[Stored dataset items]
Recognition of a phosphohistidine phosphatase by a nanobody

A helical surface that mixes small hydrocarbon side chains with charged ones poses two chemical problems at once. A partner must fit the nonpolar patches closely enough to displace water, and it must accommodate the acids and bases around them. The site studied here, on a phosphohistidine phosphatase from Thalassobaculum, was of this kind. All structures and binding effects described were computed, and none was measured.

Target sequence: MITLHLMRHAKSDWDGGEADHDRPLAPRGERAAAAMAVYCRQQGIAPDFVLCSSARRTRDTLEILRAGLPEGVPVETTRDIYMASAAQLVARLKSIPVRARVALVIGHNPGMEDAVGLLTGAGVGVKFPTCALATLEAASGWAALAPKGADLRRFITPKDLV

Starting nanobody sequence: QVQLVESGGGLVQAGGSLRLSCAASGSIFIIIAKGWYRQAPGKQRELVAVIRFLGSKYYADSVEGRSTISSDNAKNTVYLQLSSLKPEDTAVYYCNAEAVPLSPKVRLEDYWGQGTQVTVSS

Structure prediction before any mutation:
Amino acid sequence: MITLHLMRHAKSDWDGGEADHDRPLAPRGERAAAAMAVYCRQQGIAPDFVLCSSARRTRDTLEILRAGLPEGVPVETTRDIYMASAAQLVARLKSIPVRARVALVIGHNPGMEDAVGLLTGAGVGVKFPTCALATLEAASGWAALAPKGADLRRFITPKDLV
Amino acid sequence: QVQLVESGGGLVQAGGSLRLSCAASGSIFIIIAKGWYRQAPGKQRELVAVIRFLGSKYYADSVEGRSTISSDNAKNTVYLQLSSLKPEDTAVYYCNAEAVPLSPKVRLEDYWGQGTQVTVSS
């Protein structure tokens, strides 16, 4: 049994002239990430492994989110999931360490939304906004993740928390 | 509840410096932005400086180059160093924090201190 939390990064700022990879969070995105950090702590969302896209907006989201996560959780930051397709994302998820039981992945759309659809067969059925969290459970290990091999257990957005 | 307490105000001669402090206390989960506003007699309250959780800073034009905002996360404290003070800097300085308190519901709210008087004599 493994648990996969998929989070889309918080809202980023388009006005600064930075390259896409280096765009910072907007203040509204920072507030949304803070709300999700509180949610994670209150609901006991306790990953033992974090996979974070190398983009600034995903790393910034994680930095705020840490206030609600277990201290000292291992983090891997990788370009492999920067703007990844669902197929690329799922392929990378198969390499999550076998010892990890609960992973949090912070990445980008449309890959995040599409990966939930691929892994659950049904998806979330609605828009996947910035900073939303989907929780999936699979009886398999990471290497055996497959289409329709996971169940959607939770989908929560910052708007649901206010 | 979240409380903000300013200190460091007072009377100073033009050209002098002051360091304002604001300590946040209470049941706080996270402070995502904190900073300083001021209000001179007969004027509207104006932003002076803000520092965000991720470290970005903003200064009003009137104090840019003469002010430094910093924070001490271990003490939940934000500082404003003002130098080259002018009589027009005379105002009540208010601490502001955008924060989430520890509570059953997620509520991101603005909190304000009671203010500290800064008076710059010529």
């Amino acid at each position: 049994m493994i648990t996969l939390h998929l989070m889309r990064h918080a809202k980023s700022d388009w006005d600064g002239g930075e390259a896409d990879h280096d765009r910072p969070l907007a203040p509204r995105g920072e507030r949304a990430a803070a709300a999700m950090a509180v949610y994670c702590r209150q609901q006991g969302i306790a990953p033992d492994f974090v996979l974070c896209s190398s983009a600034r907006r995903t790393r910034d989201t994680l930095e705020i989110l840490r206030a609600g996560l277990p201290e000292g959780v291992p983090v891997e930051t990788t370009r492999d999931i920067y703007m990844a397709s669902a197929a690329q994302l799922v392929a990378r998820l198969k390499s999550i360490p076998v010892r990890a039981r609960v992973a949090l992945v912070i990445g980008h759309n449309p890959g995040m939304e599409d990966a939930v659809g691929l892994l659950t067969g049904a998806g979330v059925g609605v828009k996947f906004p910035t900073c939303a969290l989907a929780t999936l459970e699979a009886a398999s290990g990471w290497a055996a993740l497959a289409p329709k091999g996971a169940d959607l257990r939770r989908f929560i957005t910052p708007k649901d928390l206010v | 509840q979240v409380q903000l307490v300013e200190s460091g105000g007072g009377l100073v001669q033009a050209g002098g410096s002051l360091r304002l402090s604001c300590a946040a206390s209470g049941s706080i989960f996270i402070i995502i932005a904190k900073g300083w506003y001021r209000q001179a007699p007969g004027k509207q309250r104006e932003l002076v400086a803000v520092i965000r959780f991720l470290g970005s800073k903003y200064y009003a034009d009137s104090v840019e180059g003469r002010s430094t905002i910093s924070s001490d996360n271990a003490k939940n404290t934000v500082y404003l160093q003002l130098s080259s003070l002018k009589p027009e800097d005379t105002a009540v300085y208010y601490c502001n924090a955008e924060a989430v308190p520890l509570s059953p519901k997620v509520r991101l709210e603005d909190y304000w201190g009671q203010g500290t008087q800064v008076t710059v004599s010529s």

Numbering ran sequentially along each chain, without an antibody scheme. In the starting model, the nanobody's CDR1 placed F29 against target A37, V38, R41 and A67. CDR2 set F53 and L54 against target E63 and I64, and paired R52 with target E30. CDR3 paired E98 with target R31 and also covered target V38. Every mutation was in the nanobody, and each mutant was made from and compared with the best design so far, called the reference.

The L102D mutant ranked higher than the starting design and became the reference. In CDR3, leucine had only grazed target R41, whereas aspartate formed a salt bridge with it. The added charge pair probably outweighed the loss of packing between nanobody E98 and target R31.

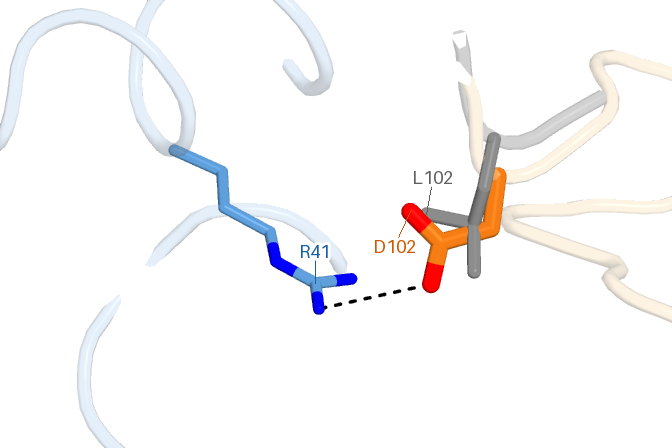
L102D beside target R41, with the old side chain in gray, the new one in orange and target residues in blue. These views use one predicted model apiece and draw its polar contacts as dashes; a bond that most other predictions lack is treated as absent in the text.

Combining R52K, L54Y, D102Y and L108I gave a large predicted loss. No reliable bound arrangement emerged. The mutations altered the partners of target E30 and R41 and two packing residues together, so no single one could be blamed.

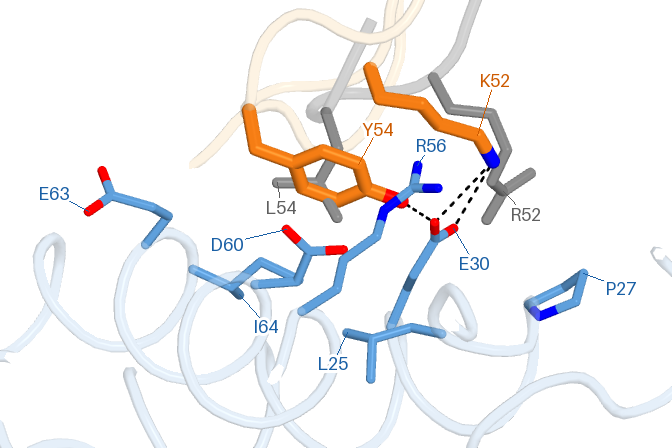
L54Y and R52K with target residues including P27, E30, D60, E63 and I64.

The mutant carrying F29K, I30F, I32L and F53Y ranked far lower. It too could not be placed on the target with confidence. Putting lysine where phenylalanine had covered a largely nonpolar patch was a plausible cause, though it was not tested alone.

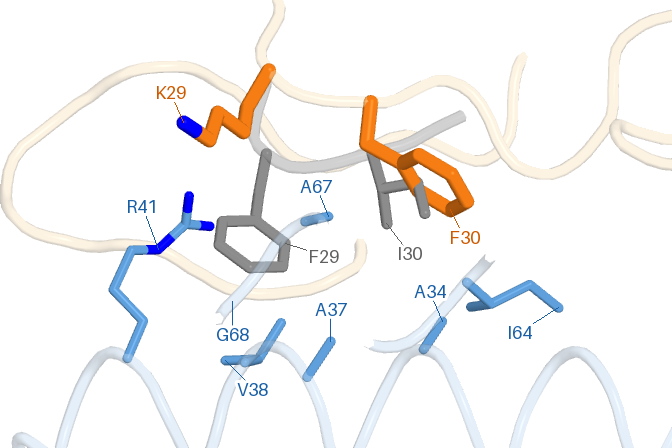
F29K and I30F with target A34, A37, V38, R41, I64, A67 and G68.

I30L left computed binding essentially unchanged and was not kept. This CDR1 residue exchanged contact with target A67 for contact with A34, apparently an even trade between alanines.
==
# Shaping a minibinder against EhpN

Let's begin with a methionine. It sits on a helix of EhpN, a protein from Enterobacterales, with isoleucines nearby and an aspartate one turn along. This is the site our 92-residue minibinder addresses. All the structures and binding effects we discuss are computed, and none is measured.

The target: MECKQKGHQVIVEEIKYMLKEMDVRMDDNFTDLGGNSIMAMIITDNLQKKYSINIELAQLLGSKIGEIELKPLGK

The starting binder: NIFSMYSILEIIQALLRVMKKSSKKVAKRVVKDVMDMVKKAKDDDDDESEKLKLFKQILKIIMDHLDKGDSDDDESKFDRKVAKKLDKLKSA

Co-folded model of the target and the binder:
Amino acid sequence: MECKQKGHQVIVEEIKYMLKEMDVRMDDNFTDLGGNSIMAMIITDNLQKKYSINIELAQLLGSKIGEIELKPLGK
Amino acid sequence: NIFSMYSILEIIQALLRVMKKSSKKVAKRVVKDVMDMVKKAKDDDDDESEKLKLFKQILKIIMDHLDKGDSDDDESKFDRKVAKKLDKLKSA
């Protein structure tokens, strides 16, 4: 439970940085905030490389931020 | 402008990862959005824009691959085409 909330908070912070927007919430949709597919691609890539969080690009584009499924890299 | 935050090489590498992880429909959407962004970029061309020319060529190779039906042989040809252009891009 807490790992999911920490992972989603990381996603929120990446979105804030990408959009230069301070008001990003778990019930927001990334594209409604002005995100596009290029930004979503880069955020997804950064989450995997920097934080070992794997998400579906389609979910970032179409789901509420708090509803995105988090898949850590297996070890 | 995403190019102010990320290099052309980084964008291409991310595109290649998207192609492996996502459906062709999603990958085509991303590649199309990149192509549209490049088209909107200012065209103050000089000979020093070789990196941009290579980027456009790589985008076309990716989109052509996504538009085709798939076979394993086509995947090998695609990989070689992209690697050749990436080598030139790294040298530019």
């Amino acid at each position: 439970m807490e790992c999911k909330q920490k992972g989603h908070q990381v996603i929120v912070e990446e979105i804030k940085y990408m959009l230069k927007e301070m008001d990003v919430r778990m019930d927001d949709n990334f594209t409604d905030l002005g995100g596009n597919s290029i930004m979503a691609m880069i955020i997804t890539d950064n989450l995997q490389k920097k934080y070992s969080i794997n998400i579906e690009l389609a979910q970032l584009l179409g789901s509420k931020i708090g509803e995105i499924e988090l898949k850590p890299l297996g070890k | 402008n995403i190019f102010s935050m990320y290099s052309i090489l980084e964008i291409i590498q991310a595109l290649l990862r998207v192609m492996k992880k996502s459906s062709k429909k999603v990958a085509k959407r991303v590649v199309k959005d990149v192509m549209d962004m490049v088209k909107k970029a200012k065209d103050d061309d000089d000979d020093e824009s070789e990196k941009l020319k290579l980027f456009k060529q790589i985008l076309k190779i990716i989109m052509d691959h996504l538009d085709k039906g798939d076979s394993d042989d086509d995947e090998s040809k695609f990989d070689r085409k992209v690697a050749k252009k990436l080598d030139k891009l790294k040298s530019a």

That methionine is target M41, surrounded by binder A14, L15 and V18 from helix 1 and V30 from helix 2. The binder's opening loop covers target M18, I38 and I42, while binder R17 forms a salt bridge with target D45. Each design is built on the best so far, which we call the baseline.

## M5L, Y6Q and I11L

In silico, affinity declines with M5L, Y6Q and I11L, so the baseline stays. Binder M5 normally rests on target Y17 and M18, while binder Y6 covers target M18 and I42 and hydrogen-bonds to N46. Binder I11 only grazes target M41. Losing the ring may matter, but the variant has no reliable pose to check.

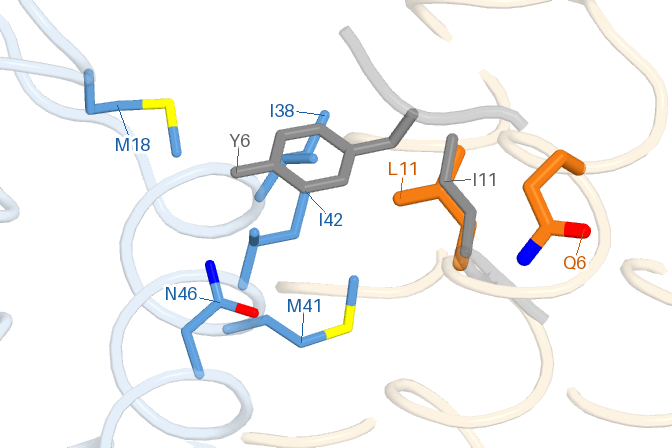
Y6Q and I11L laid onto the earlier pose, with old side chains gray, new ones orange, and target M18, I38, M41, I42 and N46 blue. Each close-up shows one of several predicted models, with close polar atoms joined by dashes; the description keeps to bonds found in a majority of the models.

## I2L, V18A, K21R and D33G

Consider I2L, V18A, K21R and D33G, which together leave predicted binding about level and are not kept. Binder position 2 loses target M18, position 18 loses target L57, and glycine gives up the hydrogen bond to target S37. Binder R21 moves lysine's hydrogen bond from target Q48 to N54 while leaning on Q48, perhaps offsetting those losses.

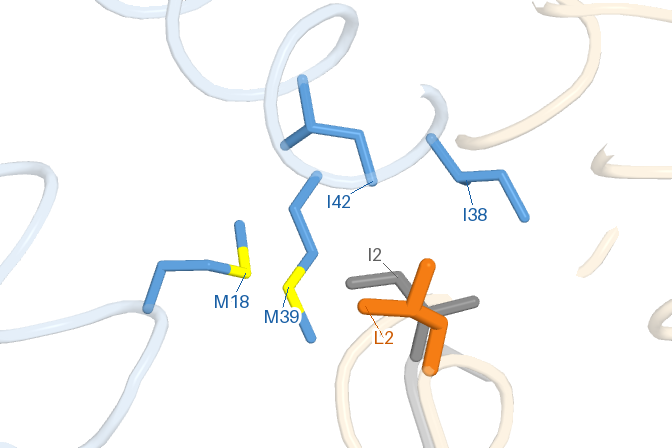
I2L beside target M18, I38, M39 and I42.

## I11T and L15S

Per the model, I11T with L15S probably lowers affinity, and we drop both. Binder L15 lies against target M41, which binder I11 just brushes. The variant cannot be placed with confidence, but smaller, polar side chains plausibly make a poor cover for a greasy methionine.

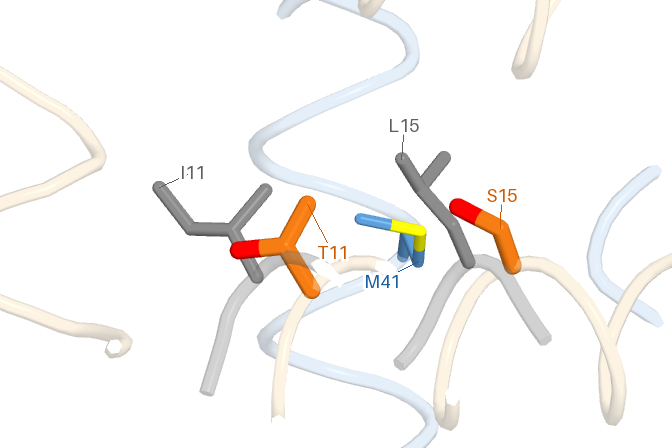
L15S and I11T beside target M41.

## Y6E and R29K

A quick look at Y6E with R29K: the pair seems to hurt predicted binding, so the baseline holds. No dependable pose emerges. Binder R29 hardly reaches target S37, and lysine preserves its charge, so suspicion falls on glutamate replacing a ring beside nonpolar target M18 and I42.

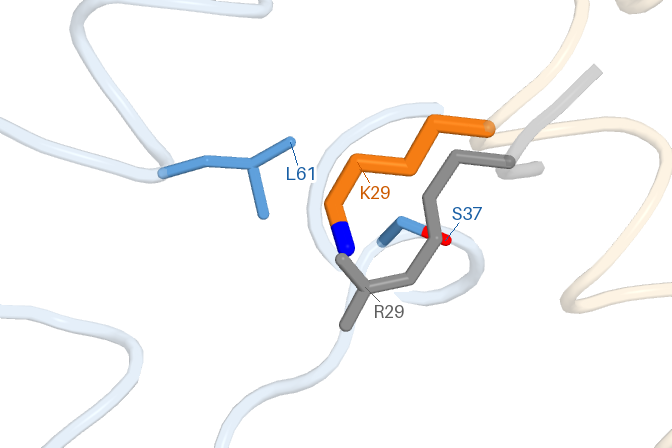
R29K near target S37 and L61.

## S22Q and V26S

▶ [The task]:
Report every line above that has the string "NIFSMYSILEIIQALLRVMKKSSKKVAKRVVKDVMDMVKKAKDDDDDESEKLKLFKQILKIIMDHLDKGDSDDDESKFDRKVAKKLDKLKSA" in it.

▶ [Task output]:
The starting binder: NIFSMYSILEIIQALLRVMKKSSKKVAKRVVKDVMDMVKKAKDDDDDESEKLKLFKQILKIIMDHLDKGDSDDDESKFDRKVAKKLDKLKSA
Amino acid sequence: NIFSMYSILEIIQALLRVMKKSSKKVAKRVVKDVMDMVKKAKDDDDDESEKLKLFKQILKIIMDHLDKGDSDDDESKFDRKVAKKLDKLKSA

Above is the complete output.